In order to gauge the pay and industrial relations prospects for the paper, print and packaging industry, XpertHR talked to Steve Sibbald, Unite's national officer for the sector.

The past few years for the UK's printing and packaging industry have been characterised by tough times, with commercial print bearing the brunt of overcapacity and falling demand. Scanning the 2012/13 bargaining horizon, Sibbald says there is little chance of substantial change unless the economy picks up at a much faster rate than most forecasters currently predict. "Confidence in commercial print has pretty much flat-lined, and it has been in this position for a number of years now," he points out.

"Until demand picks up, it will remain tough and our bargaining power will be relatively weak.

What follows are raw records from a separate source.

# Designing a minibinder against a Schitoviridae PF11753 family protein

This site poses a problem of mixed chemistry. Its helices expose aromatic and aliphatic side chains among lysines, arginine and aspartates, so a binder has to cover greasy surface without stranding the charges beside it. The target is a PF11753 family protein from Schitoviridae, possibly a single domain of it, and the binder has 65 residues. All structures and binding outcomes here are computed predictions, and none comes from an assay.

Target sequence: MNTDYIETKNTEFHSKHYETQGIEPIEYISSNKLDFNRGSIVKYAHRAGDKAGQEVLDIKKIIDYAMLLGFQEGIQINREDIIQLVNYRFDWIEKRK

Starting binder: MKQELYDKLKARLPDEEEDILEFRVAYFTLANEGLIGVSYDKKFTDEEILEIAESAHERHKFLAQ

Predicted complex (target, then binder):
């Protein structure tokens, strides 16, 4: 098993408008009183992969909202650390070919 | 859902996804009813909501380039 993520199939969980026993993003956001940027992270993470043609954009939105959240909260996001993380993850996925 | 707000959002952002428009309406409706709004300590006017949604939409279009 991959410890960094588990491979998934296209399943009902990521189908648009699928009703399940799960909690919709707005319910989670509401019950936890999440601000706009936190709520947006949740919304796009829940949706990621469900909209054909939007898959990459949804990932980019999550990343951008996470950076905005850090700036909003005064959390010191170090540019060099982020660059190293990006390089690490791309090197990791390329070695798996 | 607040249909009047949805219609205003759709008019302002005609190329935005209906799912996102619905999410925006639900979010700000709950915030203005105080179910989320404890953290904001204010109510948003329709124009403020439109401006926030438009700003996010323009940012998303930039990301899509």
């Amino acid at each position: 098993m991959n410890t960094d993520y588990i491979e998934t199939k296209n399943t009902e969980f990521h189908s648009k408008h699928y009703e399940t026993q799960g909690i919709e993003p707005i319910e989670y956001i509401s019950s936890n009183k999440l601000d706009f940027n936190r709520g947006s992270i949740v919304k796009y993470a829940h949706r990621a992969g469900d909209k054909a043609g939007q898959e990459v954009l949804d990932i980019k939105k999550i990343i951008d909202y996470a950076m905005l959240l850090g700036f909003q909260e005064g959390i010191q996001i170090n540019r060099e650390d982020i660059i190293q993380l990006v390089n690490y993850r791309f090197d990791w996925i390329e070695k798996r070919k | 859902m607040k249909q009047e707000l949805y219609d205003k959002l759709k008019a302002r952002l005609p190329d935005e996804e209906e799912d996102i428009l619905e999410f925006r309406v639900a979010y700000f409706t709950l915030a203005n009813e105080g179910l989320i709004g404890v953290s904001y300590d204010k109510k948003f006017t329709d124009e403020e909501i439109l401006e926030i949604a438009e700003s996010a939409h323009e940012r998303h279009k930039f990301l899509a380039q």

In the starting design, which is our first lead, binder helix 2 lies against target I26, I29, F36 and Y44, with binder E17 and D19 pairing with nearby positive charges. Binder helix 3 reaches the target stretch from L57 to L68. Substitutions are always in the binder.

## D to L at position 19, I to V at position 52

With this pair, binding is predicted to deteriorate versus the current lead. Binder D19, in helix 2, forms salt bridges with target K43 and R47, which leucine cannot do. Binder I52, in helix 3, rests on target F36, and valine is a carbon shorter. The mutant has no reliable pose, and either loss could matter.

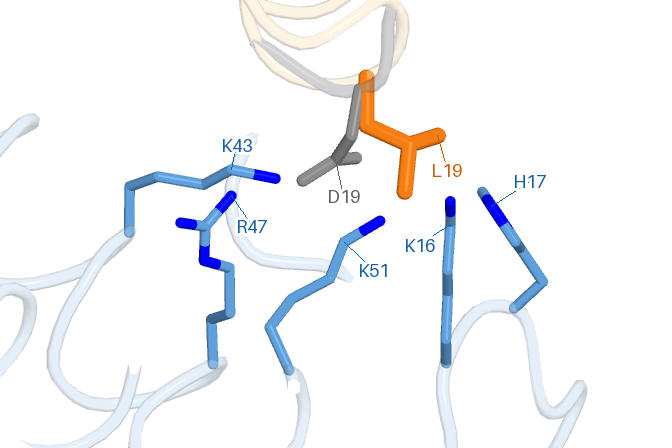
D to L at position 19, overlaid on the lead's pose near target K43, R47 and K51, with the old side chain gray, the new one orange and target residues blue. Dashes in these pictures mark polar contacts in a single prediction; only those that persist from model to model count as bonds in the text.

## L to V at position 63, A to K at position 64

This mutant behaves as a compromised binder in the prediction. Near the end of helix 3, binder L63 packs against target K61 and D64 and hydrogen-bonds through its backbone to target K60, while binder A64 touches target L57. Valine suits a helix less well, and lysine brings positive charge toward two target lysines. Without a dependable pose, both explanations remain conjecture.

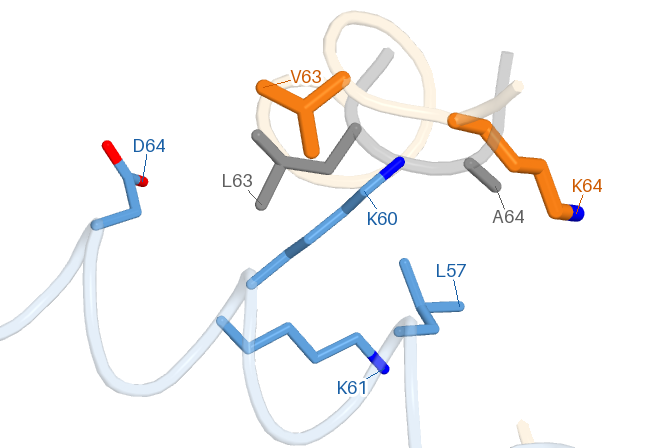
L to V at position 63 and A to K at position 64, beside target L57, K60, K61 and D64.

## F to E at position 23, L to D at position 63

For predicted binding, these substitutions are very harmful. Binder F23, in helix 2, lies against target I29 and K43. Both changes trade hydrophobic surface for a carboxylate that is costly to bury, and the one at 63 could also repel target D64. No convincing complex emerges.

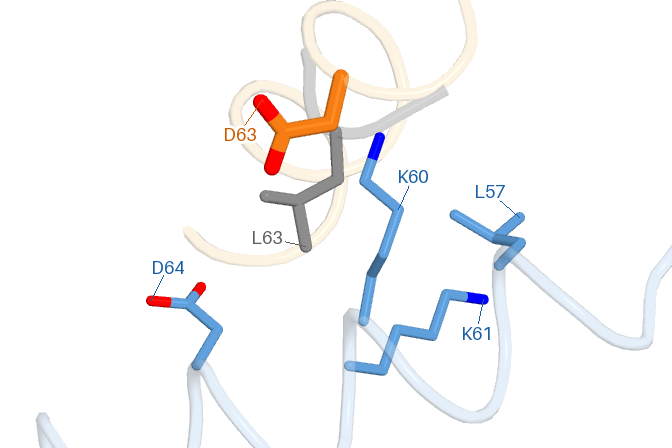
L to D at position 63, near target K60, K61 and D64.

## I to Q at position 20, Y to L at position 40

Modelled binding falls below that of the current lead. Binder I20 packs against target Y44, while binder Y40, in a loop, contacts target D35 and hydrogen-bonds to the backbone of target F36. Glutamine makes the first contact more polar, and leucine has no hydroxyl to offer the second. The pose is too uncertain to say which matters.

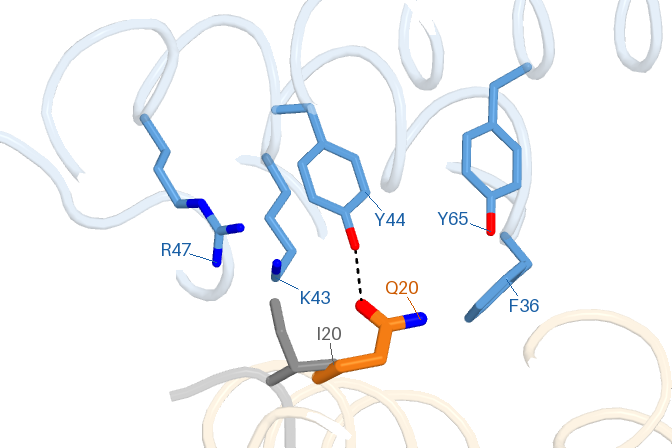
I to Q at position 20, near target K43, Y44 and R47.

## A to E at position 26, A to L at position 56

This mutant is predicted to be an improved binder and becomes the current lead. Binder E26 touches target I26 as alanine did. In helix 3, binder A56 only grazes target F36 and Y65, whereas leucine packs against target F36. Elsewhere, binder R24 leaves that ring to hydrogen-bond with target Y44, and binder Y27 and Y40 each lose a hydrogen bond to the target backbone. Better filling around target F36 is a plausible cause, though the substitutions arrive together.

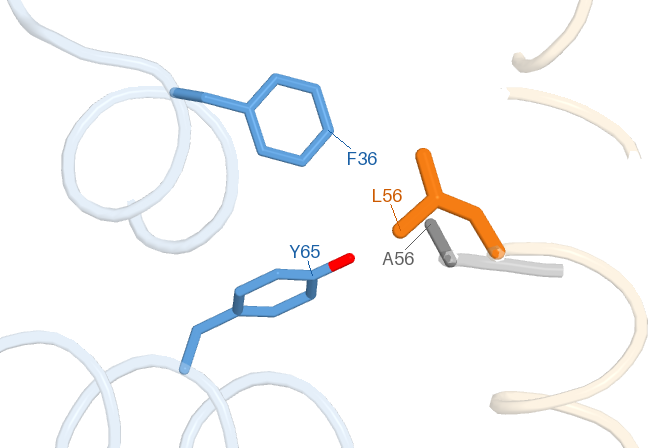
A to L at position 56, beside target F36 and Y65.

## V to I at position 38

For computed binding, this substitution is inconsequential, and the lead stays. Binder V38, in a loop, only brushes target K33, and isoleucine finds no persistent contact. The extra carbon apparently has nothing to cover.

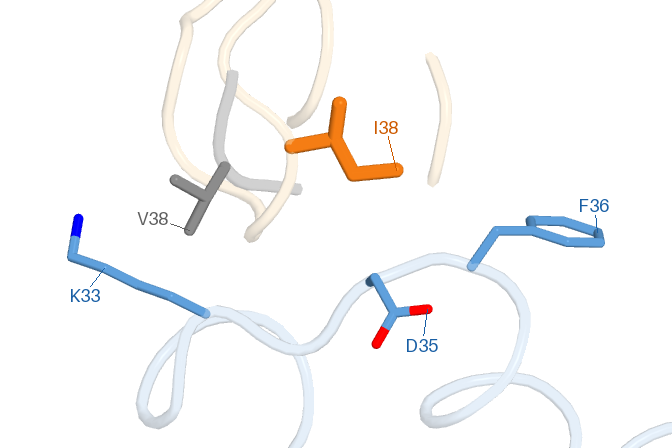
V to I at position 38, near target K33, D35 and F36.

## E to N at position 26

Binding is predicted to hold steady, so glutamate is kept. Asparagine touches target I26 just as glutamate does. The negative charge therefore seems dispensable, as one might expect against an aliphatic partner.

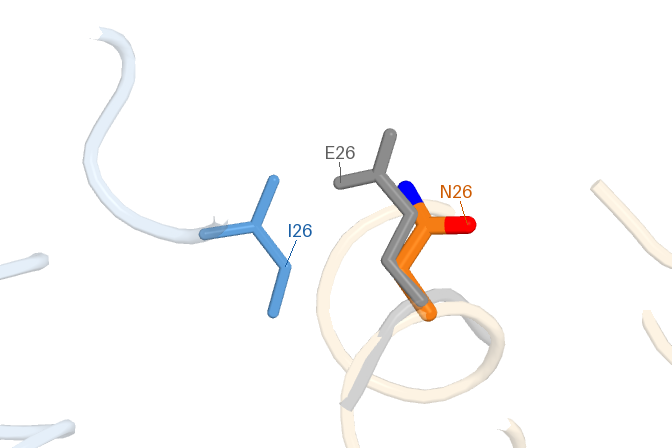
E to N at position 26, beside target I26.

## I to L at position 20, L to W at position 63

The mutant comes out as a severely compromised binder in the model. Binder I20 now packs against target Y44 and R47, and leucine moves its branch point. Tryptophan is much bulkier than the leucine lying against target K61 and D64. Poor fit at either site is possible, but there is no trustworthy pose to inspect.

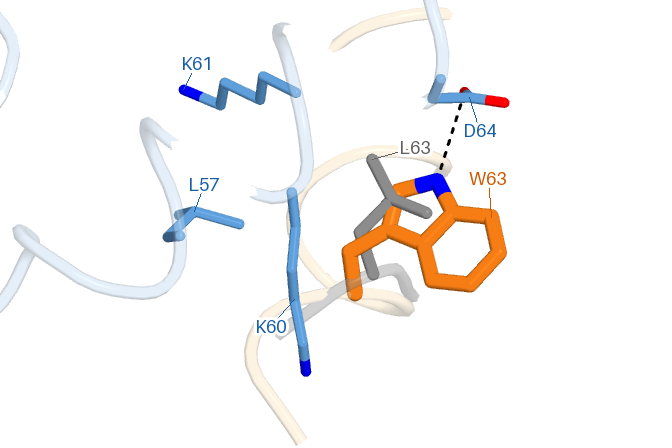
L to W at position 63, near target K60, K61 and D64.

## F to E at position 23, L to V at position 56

We have members standing by idle presses in both commercial print and newspapers, and employers know we as a union are not in a strong position when it comes to wage negotiations. Realistically, the only way the situation is going to change, at least in the short term, is when capacity is taken out of the industry. This is not an easy thing for a trade union to say, but it is reality," he adds.

On the plus side, Sibbald says that most employers have been immune from the effects of public-sector spending cuts, save for a small minority that rely on local authority printing contracts.

The union intends to continue lodging pay claims based on headline RPI, rather than the Government's preferred CPI measure. This remains the policy of the union's print and packaging executive committee. The only deviation from this in recent years was when RPI was in negative territory in the spring of 2009, when Unite nimbly moved to CPI, before reverting back to RPI when it moved above zero towards the end of that year - a ruse that was quickly picked up on by employers.

In the continued absence of national pay negotiations with the British Print Industries Federation (BPIF), Unite, following consultations with its regional officers and its national industrial sector committee, has once again issued a model pay claim for negotiation at local company level. The union says, based on headline RPI, that a 3.8% increase "is a reasonable guide for pay settlements" and claims should reflect this.

Looking at prospects for the coming bargaining round, Sibbald anticipates it will be easier for the union to secure deals at around headline RPI by virtue of the fact that inflation is on a downward trajectory. The exception may be in commercial print, which, the union says, continues to struggle and so settlements are likely to be pitched lower than elsewhere, with real-terms pay cuts a distinct possibility. It is likely that the same situation will pertain within newsprint.

Despite the industry's undoubted problems, Sibbald says that there has been little appetite among print employers to derecognise the union. Indeed, while absolute membership has fallen, densities are increasing as employees seek protection, and he expects this trend to continue for the foreseeable future.

The outlook is better in the paper and packaging sector, Sibbald says, as it is not so burdened by overcapacity. Indeed, firms are buying up competitors and investing heavily in new plant and machinery. Here, he predicts settlement levels will at least match, and possibly exceed, headline RPI over the coming bargaining year.